Shaw Hospitality Group’s first collaboration with an outside designer, Layered Luxe by David Rockwell, consists of 17 customizable styles that range from the subtle Watermark, which features traces of an elegant scroll pattern, to the crisp, undulating and striated Geode.
David Rockwell is no stranger to setting the mood in hotels or restaurants, and a robust list of accolades for his hospitality work is a testament to this. But his latest endeavor in this market tackles the challenge of supplying other architects and interior designers with the ingredients to produce such environments. Layered Luxe, a line that Rockwell created in collaboration with Shaw Hospitality Group, is the first broadloom carpet collection designed by the president of New York City-based Rockwell Group, and is aimed at evoking drama, serenity, or quiet elegance for hotel spaces.
The architect characterizes this line as something of a template for designers, with each color customizable in 270 hues and 17 patterns by Shaw’s state-of-the-art looms. A carpet’s highlights, for instance, can be specified in neutral taupe and gray, while midtones and shadows can be colored in gemlike emerald and dark violet.
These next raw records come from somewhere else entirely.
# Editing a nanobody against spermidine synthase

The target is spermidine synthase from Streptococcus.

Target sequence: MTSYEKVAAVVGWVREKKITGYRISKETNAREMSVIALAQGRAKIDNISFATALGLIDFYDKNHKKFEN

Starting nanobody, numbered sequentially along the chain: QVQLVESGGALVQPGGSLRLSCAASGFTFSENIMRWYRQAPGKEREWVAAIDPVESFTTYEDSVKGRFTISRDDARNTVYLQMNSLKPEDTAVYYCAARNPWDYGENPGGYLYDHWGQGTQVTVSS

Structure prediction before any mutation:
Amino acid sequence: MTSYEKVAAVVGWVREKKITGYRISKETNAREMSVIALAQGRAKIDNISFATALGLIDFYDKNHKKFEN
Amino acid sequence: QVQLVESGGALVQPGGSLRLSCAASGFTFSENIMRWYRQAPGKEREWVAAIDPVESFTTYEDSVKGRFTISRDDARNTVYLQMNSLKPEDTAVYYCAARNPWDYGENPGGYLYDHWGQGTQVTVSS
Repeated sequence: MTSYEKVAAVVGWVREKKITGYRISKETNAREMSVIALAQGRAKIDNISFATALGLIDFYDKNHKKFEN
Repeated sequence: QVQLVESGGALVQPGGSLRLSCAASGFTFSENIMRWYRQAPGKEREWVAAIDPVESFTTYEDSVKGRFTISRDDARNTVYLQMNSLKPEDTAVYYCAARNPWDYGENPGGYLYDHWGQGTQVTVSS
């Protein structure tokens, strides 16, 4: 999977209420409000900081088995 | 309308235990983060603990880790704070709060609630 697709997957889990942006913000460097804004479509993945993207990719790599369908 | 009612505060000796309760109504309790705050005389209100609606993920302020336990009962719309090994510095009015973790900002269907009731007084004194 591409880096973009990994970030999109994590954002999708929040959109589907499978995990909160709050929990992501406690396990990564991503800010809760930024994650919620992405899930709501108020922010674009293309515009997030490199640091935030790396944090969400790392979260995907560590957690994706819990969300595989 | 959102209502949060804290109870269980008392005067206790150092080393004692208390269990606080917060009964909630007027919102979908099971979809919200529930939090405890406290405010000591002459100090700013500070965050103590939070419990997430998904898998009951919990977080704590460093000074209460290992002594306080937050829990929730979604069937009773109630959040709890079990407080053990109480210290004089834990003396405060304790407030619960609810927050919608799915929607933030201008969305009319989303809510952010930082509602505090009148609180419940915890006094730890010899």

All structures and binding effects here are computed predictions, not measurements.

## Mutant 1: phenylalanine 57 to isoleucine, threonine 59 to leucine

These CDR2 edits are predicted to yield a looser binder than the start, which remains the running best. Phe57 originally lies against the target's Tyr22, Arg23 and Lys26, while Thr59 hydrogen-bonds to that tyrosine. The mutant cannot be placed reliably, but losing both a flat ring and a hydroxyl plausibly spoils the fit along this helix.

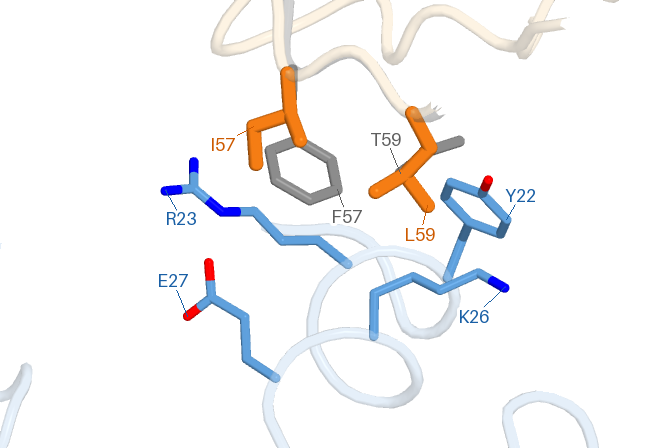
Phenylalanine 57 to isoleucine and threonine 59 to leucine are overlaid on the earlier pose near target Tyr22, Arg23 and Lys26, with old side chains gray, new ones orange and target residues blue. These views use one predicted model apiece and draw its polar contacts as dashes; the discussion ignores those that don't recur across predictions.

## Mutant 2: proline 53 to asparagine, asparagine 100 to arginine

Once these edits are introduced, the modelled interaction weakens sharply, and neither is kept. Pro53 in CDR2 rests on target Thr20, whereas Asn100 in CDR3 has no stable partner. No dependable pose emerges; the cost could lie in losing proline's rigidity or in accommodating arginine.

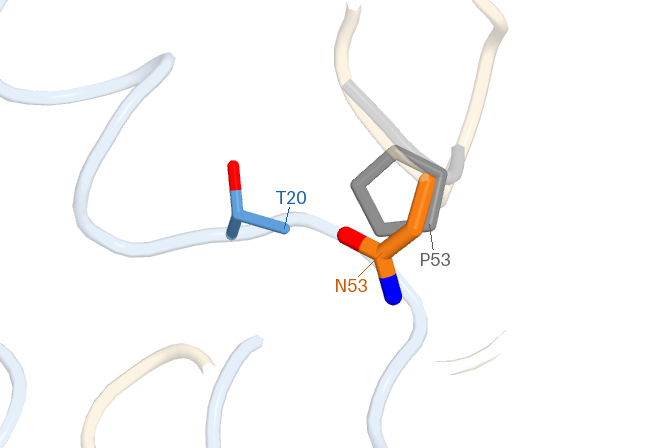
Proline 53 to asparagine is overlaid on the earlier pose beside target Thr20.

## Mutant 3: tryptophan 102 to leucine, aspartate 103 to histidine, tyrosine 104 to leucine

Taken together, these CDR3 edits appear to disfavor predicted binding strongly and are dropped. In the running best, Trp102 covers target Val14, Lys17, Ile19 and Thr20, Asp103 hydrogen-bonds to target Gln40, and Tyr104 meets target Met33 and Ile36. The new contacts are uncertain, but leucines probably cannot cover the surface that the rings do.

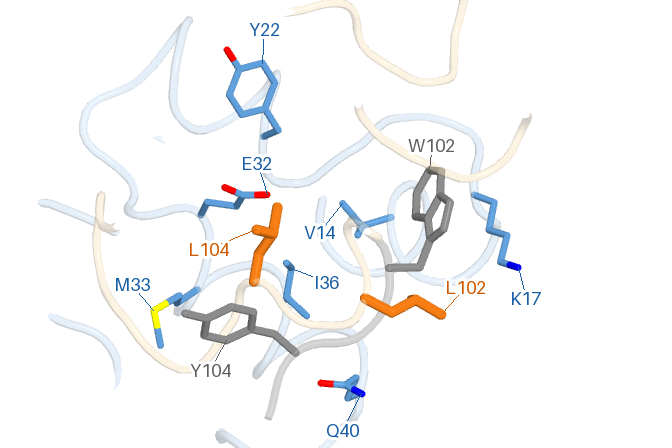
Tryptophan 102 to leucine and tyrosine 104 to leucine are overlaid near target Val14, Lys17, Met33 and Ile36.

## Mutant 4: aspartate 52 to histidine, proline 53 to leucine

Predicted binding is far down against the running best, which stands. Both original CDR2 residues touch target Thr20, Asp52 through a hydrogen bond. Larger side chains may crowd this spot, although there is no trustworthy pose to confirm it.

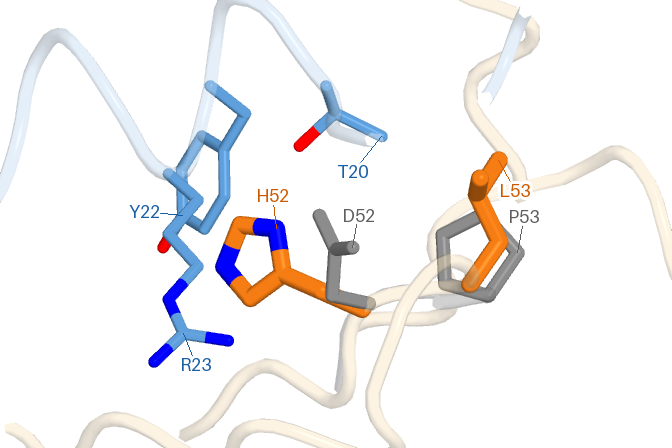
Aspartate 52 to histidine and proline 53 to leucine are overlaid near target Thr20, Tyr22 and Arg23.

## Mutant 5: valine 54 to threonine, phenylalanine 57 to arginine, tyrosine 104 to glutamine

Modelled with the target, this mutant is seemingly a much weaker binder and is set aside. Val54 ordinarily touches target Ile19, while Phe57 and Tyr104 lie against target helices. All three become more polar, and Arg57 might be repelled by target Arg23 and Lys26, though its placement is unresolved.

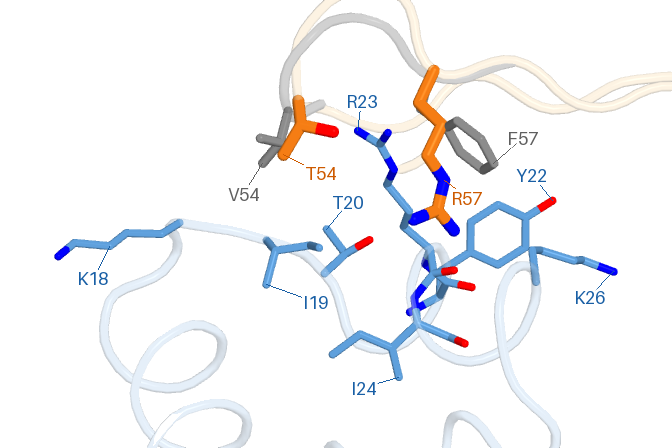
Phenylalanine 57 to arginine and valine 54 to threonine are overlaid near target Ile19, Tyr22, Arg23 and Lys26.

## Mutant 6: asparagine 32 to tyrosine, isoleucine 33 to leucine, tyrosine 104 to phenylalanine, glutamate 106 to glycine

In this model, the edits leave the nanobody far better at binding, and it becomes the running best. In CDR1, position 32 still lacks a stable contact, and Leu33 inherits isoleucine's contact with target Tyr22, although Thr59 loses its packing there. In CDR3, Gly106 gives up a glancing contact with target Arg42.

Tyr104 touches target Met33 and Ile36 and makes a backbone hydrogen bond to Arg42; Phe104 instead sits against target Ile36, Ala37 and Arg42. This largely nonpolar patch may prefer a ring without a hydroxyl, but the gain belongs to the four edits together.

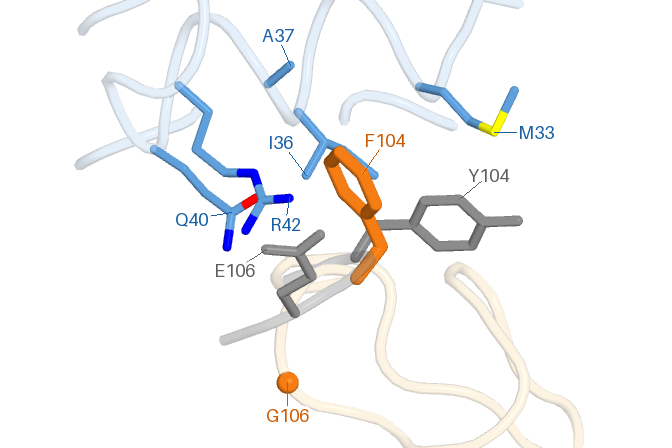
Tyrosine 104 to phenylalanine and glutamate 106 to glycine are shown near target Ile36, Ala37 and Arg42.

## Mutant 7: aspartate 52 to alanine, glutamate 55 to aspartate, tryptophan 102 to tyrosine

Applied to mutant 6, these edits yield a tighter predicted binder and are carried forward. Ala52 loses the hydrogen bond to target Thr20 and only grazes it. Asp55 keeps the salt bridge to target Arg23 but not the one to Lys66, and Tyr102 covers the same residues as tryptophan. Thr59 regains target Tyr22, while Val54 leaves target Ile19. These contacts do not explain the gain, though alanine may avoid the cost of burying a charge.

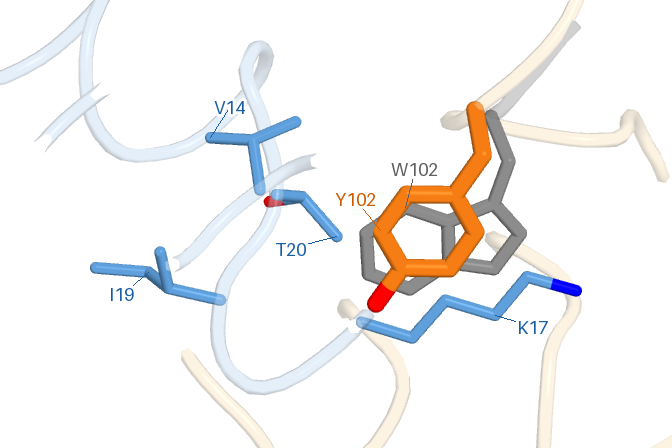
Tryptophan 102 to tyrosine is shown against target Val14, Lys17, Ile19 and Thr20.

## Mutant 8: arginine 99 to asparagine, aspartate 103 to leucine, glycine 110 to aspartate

“Carpet is a singular medium with infinite varieties,” Rockwell says. For the patterns themselves, “we were able to look at a range of things that are important in our architectural work: abstraction of nature, heirloom rugs, cracked pottery, and other textures and surfaces that could be woven into carpet.” The look of random folds of distressed and aged textiles figures prominently in Crease; undulating layers found in mineral stones are mimicked in Geode; and fine striations shifting between light and dark inform the pattern Ombr’. The entire line is produced with Eco Solution Q nylon, which contains 20% pre-consumer and 25% post-consumer recycled content and is Cradle to Cradle certified.
Asked if he has a particular favorite of the collection, Rockwell answers, “Watermark, because it has a kind of mystery to it-it pushes what can be done with broadloom to an extreme, and it’s almost impossible to find a repeat in it, which I love.” He promptly adds, “But I like my other kids also.”